[Items from a dataset]
....

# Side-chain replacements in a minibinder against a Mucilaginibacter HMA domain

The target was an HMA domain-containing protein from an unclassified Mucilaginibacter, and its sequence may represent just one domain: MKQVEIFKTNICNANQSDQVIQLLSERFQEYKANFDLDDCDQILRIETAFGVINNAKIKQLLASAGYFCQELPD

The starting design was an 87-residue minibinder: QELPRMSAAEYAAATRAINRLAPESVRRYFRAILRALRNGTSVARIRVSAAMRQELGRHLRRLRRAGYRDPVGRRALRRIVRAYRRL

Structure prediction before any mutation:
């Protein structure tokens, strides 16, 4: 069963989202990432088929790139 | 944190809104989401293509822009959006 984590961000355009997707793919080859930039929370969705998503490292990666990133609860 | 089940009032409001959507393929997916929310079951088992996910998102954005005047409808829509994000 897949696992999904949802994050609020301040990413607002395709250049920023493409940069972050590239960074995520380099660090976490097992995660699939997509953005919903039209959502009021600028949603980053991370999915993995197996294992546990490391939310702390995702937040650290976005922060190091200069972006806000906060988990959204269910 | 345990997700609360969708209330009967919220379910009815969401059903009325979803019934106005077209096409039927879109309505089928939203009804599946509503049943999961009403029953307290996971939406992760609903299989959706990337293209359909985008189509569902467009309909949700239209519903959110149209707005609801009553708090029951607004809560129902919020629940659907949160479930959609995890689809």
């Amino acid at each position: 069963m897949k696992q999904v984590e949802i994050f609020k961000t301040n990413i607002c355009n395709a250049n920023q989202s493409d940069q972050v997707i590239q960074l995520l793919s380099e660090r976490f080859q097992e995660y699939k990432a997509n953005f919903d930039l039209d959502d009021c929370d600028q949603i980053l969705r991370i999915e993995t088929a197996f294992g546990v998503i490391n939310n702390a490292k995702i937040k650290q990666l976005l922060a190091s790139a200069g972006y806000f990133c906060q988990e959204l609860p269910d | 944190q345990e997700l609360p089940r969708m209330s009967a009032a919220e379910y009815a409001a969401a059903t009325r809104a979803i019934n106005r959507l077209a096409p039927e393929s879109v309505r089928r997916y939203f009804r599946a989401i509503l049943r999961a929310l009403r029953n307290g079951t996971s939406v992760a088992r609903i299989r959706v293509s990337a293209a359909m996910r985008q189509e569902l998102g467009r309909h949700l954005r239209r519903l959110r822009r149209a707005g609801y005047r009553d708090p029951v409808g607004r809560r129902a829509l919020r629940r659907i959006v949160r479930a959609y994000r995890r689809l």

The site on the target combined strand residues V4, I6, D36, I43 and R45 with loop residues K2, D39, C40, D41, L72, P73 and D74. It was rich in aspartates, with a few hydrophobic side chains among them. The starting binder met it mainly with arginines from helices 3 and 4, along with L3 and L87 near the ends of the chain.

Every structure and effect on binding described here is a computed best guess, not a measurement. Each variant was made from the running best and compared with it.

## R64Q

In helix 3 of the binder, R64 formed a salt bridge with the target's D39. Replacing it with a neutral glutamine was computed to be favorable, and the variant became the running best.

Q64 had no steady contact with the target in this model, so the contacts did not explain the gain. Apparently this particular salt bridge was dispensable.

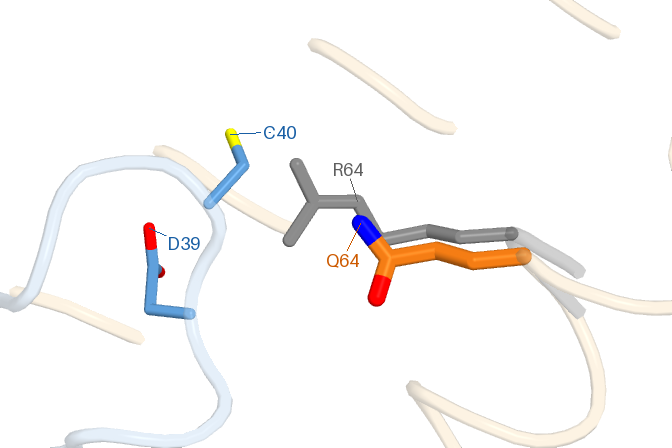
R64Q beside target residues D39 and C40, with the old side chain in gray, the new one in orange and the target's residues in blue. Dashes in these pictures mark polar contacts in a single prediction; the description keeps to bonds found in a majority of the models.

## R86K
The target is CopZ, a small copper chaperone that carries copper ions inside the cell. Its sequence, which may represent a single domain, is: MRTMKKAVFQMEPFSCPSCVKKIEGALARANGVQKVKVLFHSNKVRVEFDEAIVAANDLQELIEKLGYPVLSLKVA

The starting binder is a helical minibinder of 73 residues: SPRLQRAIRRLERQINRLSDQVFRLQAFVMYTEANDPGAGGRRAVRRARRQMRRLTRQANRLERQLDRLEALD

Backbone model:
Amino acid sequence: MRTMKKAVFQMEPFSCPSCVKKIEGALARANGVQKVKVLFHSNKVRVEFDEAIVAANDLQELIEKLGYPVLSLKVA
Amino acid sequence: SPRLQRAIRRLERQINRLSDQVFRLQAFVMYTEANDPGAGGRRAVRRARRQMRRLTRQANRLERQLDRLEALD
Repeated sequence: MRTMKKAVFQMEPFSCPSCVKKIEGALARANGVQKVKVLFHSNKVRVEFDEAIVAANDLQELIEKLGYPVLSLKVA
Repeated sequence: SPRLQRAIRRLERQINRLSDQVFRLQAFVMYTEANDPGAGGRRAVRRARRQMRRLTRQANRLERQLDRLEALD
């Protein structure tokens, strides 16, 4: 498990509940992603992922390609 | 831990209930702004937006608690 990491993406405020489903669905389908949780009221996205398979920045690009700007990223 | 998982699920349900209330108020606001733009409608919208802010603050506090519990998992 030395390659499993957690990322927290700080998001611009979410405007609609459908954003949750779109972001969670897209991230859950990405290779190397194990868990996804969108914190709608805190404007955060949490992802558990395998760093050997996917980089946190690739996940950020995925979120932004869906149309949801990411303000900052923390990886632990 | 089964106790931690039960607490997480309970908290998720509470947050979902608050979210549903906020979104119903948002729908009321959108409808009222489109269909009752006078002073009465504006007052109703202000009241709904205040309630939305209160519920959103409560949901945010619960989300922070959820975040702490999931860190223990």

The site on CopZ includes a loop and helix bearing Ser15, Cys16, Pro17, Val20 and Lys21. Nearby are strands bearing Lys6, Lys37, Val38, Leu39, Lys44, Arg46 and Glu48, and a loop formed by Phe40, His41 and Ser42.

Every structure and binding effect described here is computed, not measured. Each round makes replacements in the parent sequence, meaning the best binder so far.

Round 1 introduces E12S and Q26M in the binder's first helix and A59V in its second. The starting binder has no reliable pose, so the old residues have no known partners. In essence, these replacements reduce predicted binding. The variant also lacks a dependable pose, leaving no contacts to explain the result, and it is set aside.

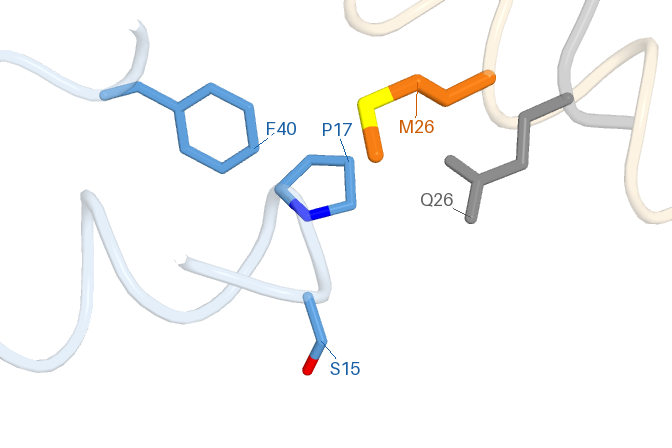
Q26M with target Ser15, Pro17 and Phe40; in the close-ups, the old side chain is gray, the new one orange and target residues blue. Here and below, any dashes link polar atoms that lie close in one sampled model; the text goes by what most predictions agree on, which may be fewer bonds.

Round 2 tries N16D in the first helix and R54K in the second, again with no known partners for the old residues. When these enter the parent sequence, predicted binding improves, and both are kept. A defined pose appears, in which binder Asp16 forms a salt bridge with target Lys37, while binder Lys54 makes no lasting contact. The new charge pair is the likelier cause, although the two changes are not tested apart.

....

:: Work order ::
Can you restate all the records above word for word while dropping the pictures?

:: Response to the exercise ::
# Side-chain replacements in a minibinder against a Mucilaginibacter HMA domain

The target was an HMA domain-containing protein from an unclassified Mucilaginibacter, and its sequence may represent just one domain: MKQVEIFKTNICNANQSDQVIQLLSERFQEYKANFDLDDCDQILRIETAFGVINNAKIKQLLASAGYFCQELPD

The starting design was an 87-residue minibinder: QELPRMSAAEYAAATRAINRLAPESVRRYFRAILRALRNGTSVARIRVSAAMRQELGRHLRRLRRAGYRDPVGRRALRRIVRAYRRL

Structure prediction before any mutation:
């Protein structure tokens, strides 16, 4: 069963989202990432088929790139 | 944190809104989401293509822009959006 984590961000355009997707793919080859930039929370969705998503490292990666990133609860 | 089940009032409001959507393929997916929310079951088992996910998102954005005047409808829509994000 897949696992999904949802994050609020301040990413607002395709250049920023493409940069972050590239960074995520380099660090976490097992995660699939997509953005919903039209959502009021600028949603980053991370999915993995197996294992546990490391939310702390995702937040650290976005922060190091200069972006806000906060988990959204269910 | 345990997700609360969708209330009967919220379910009815969401059903009325979803019934106005077209096409039927879109309505089928939203009804599946509503049943999961009403029953307290996971939406992760609903299989959706990337293209359909985008189509569902467009309909949700239209519903959110149209707005609801009553708090029951607004809560129902919020629940659907949160479930959609995890689809």
């Amino acid at each position: 069963m897949k696992q999904v984590e949802i994050f609020k961000t301040n990413i607002c355009n395709a250049n920023q989202s493409d940069q972050v997707i590239q960074l995520l793919s380099e660090r976490f080859q097992e995660y699939k990432a997509n953005f919903d930039l039209d959502d009021c929370d600028q949603i980053l969705r991370i999915e993995t088929a197996f294992g546990v998503i490391n939310n702390a490292k995702i937040k650290q990666l976005l922060a190091s790139a200069g972006y806000f990133c906060q988990e959204l609860p269910d | 944190q345990e997700l609360p089940r969708m209330s009967a009032a919220e379910y009815a409001a969401a059903t009325r809104a979803i019934n106005r959507l077209a096409p039927e393929s879109v309505r089928r997916y939203f009804r599946a989401i509503l049943r999961a929310l009403r029953n307290g079951t996971s939406v992760a088992r609903i299989r959706v293509s990337a293209a359909m996910r985008q189509e569902l998102g467009r309909h949700l954005r239209r519903l959110r822009r149209a707005g609801y005047r009553d708090p029951v409808g607004r809560r129902a829509l919020r629940r659907i959006v949160r479930a959609y994000r995890r689809l």

The site on the target combined strand residues V4, I6, D36, I43 and R45 with loop residues K2, D39, C40, D41, L72, P73 and D74. It was rich in aspartates, with a few hydrophobic side chains among them. The starting binder met it mainly with arginines from helices 3 and 4, along with L3 and L87 near the ends of the chain.

Every structure and effect on binding described here is a computed best guess, not a measurement. Each variant was made from the running best and compared with it.

## R64Q

In helix 3 of the binder, R64 formed a salt bridge with the target's D39. Replacing it with a neutral glutamine was computed to be favorable, and the variant became the running best.

Q64 had no steady contact with the target in this model, so the contacts did not explain the gain. Apparently this particular salt bridge was dispensable.

R64Q beside target residues D39 and C40, with the old side chain in gray, the new one in orange and the target's residues in blue. Dashes in these pictures mark polar contacts in a single prediction; the description keeps to bonds found in a majority of the models.

## R86K
The target is CopZ, a small copper chaperone that carries copper ions inside the cell. Its sequence, which may represent a single domain, is: MRTMKKAVFQMEPFSCPSCVKKIEGALARANGVQKVKVLFHSNKVRVEFDEAIVAANDLQELIEKLGYPVLSLKVA

The starting binder is a helical minibinder of 73 residues: SPRLQRAIRRLERQINRLSDQVFRLQAFVMYTEANDPGAGGRRAVRRARRQMRRLTRQANRLERQLDRLEALD

Backbone model:
Amino acid sequence: MRTMKKAVFQMEPFSCPSCVKKIEGALARANGVQKVKVLFHSNKVRVEFDEAIVAANDLQELIEKLGYPVLSLKVA
Amino acid sequence: SPRLQRAIRRLERQINRLSDQVFRLQAFVMYTEANDPGAGGRRAVRRARRQMRRLTRQANRLERQLDRLEALD
Repeated sequence: MRTMKKAVFQMEPFSCPSCVKKIEGALARANGVQKVKVLFHSNKVRVEFDEAIVAANDLQELIEKLGYPVLSLKVA
Repeated sequence: SPRLQRAIRRLERQINRLSDQVFRLQAFVMYTEANDPGAGGRRAVRRARRQMRRLTRQANRLERQLDRLEALD
């Protein structure tokens, strides 16, 4: 498990509940992603992922390609 | 831990209930702004937006608690 990491993406405020489903669905389908949780009221996205398979920045690009700007990223 | 998982699920349900209330108020606001733009409608919208802010603050506090519990998992 030395390659499993957690990322927290700080998001611009979410405007609609459908954003949750779109972001969670897209991230859950990405290779190397194990868990996804969108914190709608805190404007955060949490992802558990395998760093050997996917980089946190690739996940950020995925979120932004869906149309949801990411303000900052923390990886632990 | 089964106790931690039960607490997480309970908290998720509470947050979902608050979210549903906020979104119903948002729908009321959108409808009222489109269909009752006078002073009465504006007052109703202000009241709904205040309630939305209160519920959103409560949901945010619960989300922070959820975040702490999931860190223990």

The site on CopZ includes a loop and helix bearing Ser15, Cys16, Pro17, Val20 and Lys21. Nearby are strands bearing Lys6, Lys37, Val38, Leu39, Lys44, Arg46 and Glu48, and a loop formed by Phe40, His41 and Ser42.

Every structure and binding effect described here is computed, not measured. Each round makes replacements in the parent sequence, meaning the best binder so far.

Round 1 introduces E12S and Q26M in the binder's first helix and A59V in its second. The starting binder has no reliable pose, so the old residues have no known partners. In essence, these replacements reduce predicted binding. The variant also lacks a dependable pose, leaving no contacts to explain the result, and it is set aside.

Q26M with target Ser15, Pro17 and Phe40; in the close-ups, the old side chain is gray, the new one orange and target residues blue. Here and below, any dashes link polar atoms that lie close in one sampled model; the text goes by what most predictions agree on, which may be fewer bonds.

Round 2 tries N16D in the first helix and R54K in the second, again with no known partners for the old residues. When these enter the parent sequence, predicted binding improves, and both are kept. A defined pose appears, in which binder Asp16 forms a salt bridge with target Lys37, while binder Lys54 makes no lasting contact. The new charge pair is the likelier cause, although the two changes are not tested apart.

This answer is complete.